Había acudido a este lugar desde la infancia, de manos de su abuela y luego, de su tía. El catecismo. La primera comunión. Las confesiones con los labios temblorosos y secos pegados a la rejilla. Llenar la pila de agua bendita con el agua de lluvia que se colectaba en un tanque viejo, oxidado y lleno de gusarapos que debía tamizar haciendo pasar el agua por un paño de lienzo o un pedazo de gasa amarillenta. Su asistencia en los oficios de misa. Los rosarios. Padrenuestros. Avemarías. La cara. La sonrisa. La mano acariciando la mejilla o tras la nuca.

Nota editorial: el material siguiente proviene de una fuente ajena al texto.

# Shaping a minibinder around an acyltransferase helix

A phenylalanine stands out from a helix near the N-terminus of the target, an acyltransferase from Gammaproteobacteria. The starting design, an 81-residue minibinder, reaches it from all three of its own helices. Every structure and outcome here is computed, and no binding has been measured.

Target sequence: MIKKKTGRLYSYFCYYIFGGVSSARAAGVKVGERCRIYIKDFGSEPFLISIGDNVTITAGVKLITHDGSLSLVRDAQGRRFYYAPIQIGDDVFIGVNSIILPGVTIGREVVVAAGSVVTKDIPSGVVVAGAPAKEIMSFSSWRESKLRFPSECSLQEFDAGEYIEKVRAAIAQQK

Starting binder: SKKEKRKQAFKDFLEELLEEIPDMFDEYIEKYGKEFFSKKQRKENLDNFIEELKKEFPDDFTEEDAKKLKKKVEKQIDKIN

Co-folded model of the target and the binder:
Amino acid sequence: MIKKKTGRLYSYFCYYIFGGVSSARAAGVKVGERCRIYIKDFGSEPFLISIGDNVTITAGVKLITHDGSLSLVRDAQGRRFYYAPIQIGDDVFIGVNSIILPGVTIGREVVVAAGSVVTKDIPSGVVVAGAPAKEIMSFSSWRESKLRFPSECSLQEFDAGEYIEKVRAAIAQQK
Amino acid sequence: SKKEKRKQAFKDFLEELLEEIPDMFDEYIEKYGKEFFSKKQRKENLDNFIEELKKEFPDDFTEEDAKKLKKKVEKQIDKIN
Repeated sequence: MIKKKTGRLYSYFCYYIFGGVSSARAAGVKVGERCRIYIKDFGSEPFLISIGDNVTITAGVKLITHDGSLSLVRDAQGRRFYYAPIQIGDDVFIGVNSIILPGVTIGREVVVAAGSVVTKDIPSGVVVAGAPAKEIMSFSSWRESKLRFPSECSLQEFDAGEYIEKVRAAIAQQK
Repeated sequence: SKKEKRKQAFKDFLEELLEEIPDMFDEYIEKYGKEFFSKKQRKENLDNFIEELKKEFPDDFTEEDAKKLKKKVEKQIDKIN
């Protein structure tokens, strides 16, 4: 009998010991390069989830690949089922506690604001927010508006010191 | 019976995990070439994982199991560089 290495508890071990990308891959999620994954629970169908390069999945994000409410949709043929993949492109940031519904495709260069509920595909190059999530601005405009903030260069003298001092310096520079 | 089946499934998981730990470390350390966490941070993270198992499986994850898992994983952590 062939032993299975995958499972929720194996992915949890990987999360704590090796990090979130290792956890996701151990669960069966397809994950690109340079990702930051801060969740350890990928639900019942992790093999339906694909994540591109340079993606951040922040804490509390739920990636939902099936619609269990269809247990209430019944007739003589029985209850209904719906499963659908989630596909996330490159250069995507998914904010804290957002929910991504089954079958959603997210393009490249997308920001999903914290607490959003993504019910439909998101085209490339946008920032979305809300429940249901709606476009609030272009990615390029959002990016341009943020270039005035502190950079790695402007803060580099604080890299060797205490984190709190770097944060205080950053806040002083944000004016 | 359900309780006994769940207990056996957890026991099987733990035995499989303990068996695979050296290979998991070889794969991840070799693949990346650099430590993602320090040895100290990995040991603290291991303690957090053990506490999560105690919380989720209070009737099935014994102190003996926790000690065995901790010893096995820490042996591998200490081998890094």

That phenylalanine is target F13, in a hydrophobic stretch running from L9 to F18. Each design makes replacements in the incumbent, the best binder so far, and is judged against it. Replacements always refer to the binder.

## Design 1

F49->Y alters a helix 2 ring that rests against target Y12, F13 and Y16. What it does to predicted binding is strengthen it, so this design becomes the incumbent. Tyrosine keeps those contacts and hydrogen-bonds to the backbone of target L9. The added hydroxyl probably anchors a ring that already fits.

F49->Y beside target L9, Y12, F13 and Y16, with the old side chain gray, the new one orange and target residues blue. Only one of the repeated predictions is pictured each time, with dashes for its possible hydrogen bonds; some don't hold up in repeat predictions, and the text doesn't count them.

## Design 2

El hirsutismo que provocaba cosquillas y ganas de estornudar. El sabor insípido, ligeramente salobre que le producía náuseas y lo hacía pensar en puré de gusarapos machacados...
Pidió perdón y preguntó a la efigie si entraría alguna vez al paraíso. El silencio era, demagógicamente, cómplice de su angustia. Un halo intenso lo iluminó todo, súbitamente. El viento, desde el tejado amortajado de grises, ensayaba de pronto una nota lúgubre en los tubos del órgano. Revolotearon con sonido de papel las palomas del campanario. Percibió, más nítidamente que nunca, el vertiginoso aroma de los lirios y las azucenas que desde los nichos de mármol, parecían titilar al influjo de alguna extraña alucinación o influencia.
Sintió el toque leve sobre el hombro. Se volvió. Anticipaba melena radiante y túnica con pies descalzos.
— Está usted detenido. Sírvase de acompañarnos, por favor.
La luz del reflector se hizo más cruda. Los flashes de la cámara forense no dejaban de hacer guiños fugaces en la semipenumbra casi fantasmal de la nave que ahora se le antojaba extrañamente redimida.
El cura yacía desnudo sobre el colchón de su propia sangre.